O eterno desafio de transpor histórias imortais a novas audiências

19/03/2024

Adaptar obras literárias clássicas é uma tarefa particularmente difícil. Enquanto algumas adaptações dão certo, outras entram para a história como grandes desastres. Mas sejamos sinceros, adaptar clássicos sempre vai ser algo desafiador. Qualquer adaptação, seja para o cinema, televisão ou teatro, envolve questões como diferentes tipos de linguagem, formatos e até mesmo contextos históricos. Afinal, um filme de Frankenstein produzido no século XXI, por exemplo, tem um contexto histórico bastante diferente do vivido por Mary Shelley em 1818 e isso com certeza transparece no produto final. 

LEIA TAMBÉM: CONHEÇA AS HISTÓRIAS VERDADEIRAS POR TRÁS DE CLÁSSICOS DO TERROR

Desde os seus primórdios, o cinema se mostrou interessado em adaptar livros de terror clássicos. Veja só, a Edison Studios lançou a primeira adaptação do romance de Mary Shelley em 1910! Muito antes do Drácula de Bela Lugosi e da Criatura de Boris Karloff sequer pensarem em aterrorizar as telonas. A predileção do cinema com clássicos do terror aumentou com o tempo.
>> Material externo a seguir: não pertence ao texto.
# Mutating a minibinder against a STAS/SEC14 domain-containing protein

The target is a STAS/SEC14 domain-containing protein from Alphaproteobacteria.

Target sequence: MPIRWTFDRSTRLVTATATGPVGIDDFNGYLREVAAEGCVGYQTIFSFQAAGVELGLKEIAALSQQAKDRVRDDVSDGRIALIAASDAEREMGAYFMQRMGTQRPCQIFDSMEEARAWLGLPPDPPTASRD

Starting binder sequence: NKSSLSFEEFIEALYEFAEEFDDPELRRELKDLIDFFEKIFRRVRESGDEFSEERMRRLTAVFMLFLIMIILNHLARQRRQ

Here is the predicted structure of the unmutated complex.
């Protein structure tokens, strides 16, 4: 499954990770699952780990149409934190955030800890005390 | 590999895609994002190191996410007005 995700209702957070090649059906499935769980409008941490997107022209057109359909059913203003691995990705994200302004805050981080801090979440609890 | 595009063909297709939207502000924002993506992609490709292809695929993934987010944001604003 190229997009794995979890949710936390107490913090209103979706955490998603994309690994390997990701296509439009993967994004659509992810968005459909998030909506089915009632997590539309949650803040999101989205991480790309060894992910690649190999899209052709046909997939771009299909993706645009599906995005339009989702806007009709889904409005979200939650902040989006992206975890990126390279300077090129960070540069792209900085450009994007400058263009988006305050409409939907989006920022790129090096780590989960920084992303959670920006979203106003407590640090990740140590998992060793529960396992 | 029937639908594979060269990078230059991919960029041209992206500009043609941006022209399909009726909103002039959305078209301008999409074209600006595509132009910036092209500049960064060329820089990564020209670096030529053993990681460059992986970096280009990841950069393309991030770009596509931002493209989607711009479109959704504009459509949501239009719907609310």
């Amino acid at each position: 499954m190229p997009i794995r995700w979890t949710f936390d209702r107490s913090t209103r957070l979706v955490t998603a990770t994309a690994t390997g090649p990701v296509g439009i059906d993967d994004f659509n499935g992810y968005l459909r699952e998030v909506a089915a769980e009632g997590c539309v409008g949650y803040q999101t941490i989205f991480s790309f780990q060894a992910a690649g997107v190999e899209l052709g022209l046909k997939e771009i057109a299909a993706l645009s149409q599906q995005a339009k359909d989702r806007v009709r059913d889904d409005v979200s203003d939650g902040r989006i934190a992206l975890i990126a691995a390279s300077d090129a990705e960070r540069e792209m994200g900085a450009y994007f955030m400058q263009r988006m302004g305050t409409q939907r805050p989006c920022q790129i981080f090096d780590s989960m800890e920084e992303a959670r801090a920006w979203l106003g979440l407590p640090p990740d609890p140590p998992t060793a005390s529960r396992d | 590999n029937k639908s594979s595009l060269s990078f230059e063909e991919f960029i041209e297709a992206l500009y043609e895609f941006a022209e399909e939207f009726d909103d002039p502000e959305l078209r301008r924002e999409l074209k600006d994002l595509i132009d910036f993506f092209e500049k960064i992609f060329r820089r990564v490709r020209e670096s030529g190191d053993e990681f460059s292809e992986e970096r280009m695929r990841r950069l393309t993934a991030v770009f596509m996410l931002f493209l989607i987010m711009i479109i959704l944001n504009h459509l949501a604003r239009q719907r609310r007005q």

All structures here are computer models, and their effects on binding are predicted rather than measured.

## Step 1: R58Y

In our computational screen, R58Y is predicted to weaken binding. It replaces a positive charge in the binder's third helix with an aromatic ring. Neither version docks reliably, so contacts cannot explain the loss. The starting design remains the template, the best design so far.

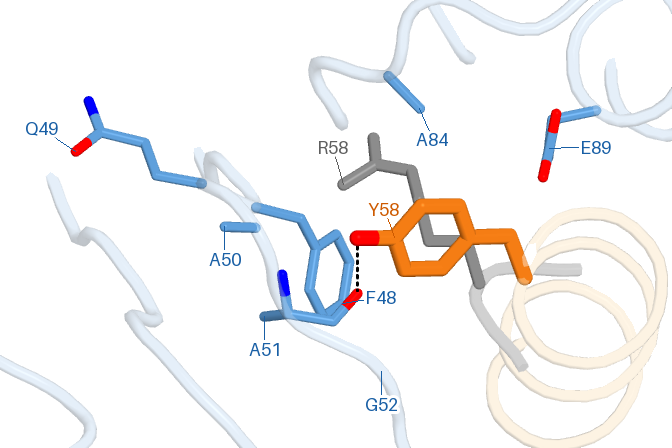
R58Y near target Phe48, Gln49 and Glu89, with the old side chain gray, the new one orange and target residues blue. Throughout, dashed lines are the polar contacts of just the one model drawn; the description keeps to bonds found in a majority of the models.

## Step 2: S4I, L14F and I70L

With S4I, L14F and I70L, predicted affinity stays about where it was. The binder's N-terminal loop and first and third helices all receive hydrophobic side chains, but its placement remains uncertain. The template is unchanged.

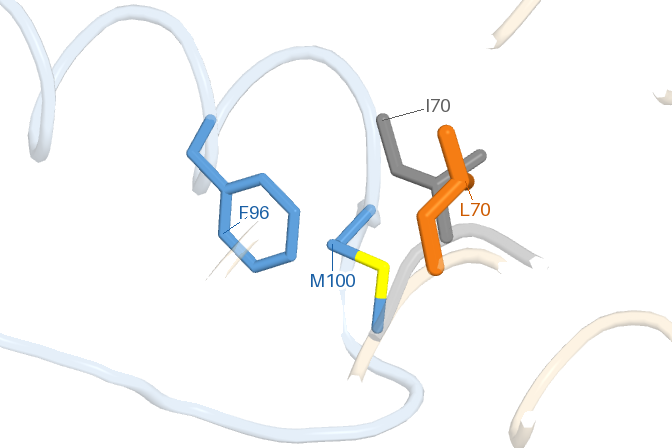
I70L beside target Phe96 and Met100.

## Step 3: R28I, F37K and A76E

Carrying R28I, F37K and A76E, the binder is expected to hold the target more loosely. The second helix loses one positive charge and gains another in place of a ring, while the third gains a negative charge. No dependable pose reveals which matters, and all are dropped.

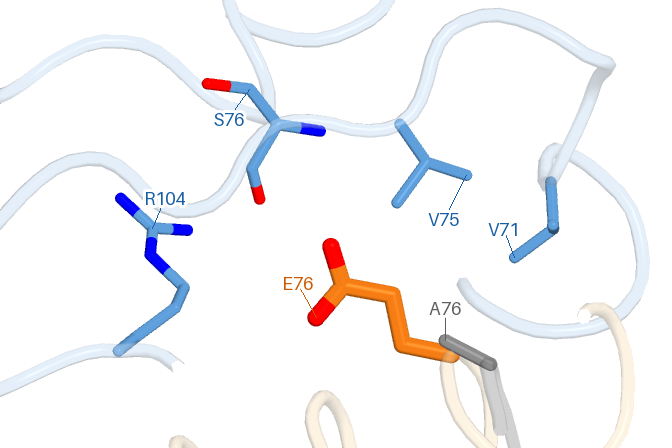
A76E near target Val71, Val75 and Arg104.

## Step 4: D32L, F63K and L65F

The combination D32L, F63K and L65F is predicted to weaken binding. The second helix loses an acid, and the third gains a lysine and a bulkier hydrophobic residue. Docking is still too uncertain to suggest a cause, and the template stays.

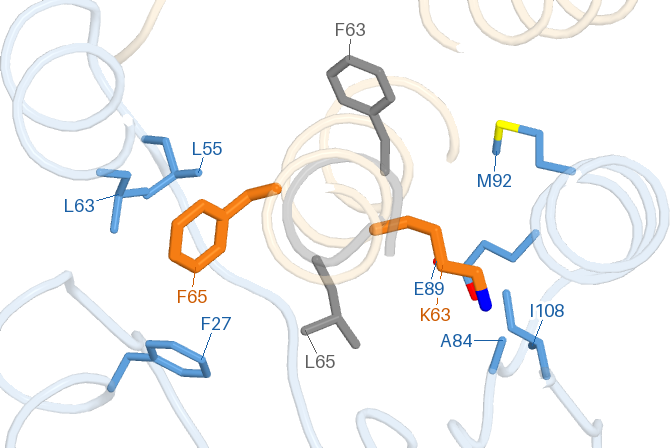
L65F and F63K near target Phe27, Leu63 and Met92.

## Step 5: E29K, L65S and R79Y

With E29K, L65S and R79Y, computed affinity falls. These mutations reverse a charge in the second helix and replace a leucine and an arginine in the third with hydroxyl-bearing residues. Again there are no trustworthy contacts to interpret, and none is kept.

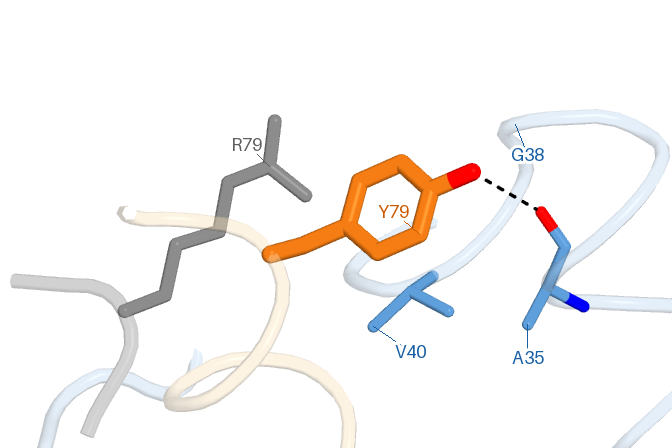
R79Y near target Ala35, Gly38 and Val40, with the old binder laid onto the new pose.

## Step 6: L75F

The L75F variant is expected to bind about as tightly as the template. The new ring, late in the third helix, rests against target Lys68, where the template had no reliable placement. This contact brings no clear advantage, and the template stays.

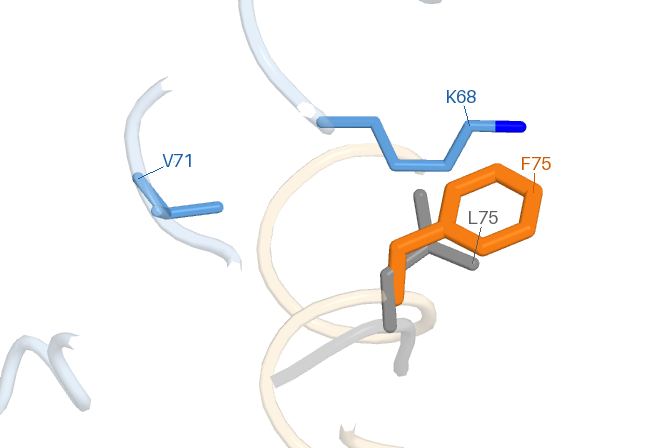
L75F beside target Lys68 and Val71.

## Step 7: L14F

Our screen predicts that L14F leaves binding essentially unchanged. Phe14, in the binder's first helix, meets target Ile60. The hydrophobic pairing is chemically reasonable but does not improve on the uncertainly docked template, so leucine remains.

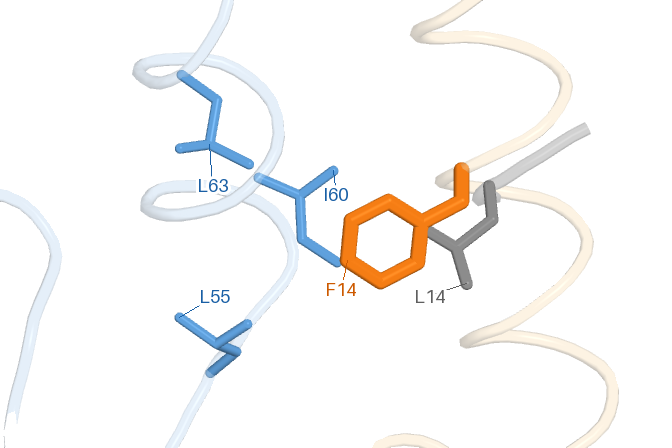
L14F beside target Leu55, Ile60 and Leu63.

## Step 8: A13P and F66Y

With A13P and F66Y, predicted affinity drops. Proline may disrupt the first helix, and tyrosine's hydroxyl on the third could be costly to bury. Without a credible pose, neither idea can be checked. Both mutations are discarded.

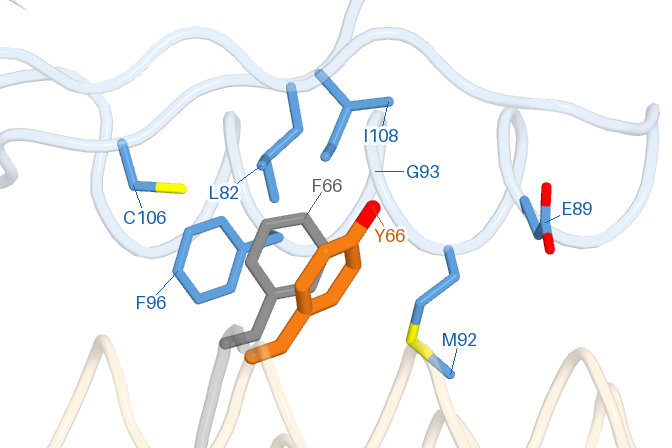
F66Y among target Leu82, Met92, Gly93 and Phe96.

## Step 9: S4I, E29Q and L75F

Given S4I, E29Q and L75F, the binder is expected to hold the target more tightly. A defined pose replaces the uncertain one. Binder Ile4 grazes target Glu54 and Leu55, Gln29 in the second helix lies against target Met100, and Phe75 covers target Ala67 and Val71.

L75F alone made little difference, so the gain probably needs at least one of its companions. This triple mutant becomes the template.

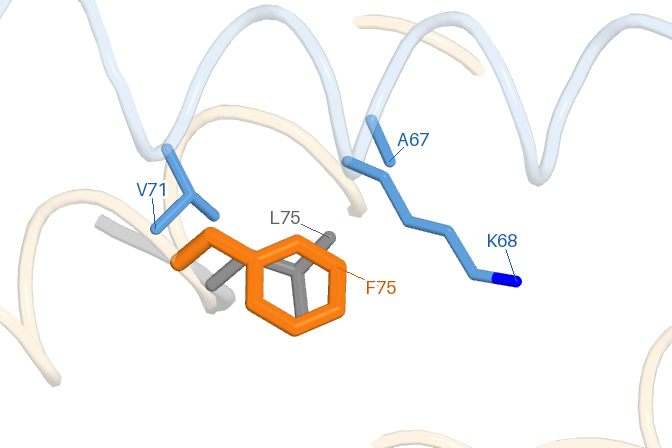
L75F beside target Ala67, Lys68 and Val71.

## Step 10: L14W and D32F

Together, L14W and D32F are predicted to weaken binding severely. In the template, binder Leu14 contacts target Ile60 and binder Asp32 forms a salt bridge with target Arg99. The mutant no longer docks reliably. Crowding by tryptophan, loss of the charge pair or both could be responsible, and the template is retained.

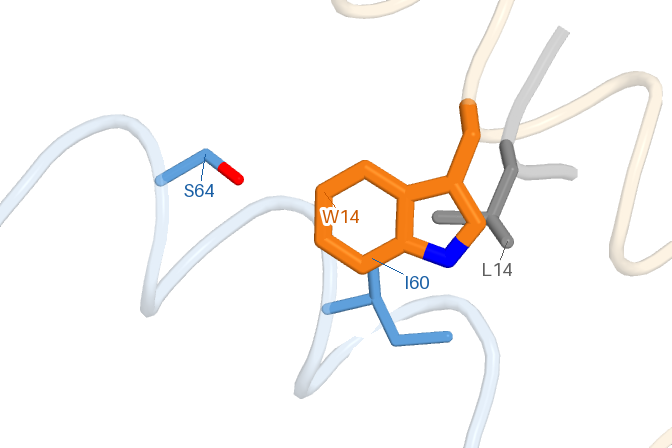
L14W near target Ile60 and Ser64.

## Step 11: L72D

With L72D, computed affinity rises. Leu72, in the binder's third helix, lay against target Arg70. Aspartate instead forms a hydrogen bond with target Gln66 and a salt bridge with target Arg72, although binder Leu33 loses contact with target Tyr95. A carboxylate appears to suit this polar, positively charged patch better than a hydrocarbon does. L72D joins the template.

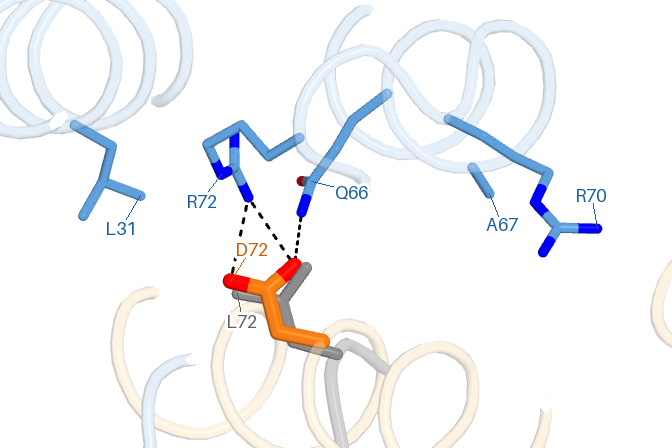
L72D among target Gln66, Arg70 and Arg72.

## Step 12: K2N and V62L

Drácula, Frankenstein, O Homem Invisível, Fantasma da Ópera… todos acabaram ganhando um filme para chamar de seu. 

É aqui que as coisas ficam um pouco confusas para o público. Enquanto existem adaptações que permanecem relativamente fiéis ao material de origem, outras, por inúmeras razões, utilizam da criatividade para expandir ou até mesmo criar novas histórias. A confusão aumenta quando pegamos casos em que essas mesmas adaptações se tornam tão famosas quanto seus originais. Basta lembrar da versão musical do romance de Gaston Leroux, O Fantasma da Ópera. Em 1986, o compositor Andrew Lloyd Webber utilizou a história como base para criar algo bem diferente do original, que encontrou sua adaptação mais fiel nas mãos de Lon Chaney no filme homônimo de 1925. 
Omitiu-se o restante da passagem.